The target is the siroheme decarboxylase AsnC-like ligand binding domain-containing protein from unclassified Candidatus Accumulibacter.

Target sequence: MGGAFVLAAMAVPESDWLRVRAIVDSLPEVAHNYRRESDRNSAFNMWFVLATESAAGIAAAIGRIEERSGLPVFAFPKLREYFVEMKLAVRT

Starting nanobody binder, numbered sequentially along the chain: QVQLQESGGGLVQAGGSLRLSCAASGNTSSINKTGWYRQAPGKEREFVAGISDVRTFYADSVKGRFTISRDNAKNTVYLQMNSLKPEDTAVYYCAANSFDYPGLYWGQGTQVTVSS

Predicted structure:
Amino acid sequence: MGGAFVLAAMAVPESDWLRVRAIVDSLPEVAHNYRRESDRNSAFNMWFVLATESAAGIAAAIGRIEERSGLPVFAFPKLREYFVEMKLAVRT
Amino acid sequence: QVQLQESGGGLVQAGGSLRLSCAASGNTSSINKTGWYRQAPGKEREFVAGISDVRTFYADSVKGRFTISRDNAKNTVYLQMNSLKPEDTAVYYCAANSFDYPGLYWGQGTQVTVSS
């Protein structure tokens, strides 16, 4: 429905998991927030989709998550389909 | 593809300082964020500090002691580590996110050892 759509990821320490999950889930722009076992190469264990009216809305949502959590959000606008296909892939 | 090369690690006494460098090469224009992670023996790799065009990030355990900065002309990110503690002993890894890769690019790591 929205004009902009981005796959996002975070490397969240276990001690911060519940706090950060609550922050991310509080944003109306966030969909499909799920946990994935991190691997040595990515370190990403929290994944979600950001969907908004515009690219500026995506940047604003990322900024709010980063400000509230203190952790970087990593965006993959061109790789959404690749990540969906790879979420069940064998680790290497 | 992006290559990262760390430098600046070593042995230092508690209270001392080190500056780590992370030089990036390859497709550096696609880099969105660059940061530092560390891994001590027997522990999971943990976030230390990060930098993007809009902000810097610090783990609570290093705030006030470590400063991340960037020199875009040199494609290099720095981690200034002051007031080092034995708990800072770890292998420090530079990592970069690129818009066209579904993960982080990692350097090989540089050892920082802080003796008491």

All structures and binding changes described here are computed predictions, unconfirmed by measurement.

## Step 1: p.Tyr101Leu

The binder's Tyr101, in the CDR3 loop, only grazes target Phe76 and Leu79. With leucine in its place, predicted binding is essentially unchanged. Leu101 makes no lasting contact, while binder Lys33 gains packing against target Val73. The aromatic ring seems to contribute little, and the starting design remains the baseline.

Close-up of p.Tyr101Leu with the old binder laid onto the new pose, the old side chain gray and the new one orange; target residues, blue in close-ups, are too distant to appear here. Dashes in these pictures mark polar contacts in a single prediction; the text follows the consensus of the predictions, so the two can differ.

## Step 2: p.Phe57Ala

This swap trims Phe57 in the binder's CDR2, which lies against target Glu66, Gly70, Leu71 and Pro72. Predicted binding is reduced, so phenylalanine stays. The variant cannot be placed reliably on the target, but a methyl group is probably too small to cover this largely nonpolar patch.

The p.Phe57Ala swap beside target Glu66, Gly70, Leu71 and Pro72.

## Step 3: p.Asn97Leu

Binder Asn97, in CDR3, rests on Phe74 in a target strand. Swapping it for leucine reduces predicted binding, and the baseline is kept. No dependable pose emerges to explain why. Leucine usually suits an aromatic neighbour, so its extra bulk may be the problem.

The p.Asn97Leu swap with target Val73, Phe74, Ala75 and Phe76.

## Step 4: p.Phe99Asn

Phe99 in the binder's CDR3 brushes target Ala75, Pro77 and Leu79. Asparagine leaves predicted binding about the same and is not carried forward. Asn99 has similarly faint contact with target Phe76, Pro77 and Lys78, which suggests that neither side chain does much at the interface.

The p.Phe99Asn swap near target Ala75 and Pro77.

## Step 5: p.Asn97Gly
---+---
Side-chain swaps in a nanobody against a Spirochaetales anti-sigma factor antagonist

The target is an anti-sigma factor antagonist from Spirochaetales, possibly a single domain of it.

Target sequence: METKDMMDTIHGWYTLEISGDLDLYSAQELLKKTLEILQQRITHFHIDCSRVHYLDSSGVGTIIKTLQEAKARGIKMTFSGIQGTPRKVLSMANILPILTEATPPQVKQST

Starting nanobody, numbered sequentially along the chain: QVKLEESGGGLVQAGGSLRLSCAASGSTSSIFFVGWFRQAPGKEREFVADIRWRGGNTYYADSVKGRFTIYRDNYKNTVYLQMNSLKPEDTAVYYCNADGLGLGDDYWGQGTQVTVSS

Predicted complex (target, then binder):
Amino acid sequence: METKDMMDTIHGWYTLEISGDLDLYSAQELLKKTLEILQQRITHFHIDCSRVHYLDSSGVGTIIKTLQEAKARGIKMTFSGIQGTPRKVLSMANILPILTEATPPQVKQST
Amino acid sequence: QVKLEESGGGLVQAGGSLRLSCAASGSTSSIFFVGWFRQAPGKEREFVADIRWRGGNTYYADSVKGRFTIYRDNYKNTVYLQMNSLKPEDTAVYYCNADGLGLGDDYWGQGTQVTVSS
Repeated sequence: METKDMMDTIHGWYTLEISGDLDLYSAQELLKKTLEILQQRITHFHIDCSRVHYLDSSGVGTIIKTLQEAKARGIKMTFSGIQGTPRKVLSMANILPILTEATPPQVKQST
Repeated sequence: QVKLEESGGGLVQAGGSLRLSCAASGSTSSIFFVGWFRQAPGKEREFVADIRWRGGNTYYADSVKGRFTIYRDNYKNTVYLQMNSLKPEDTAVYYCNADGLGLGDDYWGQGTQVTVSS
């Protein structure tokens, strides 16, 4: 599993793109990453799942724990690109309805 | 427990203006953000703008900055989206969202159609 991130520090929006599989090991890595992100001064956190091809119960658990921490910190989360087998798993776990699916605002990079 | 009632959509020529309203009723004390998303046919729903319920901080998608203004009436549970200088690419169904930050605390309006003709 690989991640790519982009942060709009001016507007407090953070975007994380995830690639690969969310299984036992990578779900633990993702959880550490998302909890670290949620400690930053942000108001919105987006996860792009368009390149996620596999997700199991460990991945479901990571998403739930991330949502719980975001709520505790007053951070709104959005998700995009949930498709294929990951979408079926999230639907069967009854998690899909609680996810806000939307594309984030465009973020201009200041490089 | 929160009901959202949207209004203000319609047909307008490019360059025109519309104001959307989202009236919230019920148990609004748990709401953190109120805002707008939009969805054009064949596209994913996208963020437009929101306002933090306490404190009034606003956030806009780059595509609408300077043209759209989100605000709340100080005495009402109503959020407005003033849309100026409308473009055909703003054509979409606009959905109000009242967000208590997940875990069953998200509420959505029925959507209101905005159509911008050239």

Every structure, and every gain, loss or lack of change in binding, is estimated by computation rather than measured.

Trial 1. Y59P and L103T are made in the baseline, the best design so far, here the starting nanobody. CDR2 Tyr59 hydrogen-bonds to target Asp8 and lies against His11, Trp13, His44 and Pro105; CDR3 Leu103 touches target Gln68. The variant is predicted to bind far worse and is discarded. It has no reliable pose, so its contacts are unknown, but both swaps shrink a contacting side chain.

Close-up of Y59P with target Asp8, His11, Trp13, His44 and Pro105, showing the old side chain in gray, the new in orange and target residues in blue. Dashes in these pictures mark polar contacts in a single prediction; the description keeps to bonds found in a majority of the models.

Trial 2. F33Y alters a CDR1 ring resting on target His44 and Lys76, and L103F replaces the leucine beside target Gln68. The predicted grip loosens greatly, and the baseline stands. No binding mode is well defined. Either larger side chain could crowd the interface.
---+---
Brief: In the records above, locate each line with the word "MGGAFVLAAMAVPESDWLRVRAIVDSLPEVAHNYRRESDRNSAFNMWFVLATESAAGIAAAIGRIEERSGLPVFAFPKLREYFVEMKLAVRT". Copy all such lines.

Reply to the exercise:
Target sequence: MGGAFVLAAMAVPESDWLRVRAIVDSLPEVAHNYRRESDRNSAFNMWFVLATESAAGIAAAIGRIEERSGLPVFAFPKLREYFVEMKLAVRT
Amino acid sequence: MGGAFVLAAMAVPESDWLRVRAIVDSLPEVAHNYRRESDRNSAFNMWFVLATESAAGIAAAIGRIEERSGLPVFAFPKLREYFVEMKLAVRT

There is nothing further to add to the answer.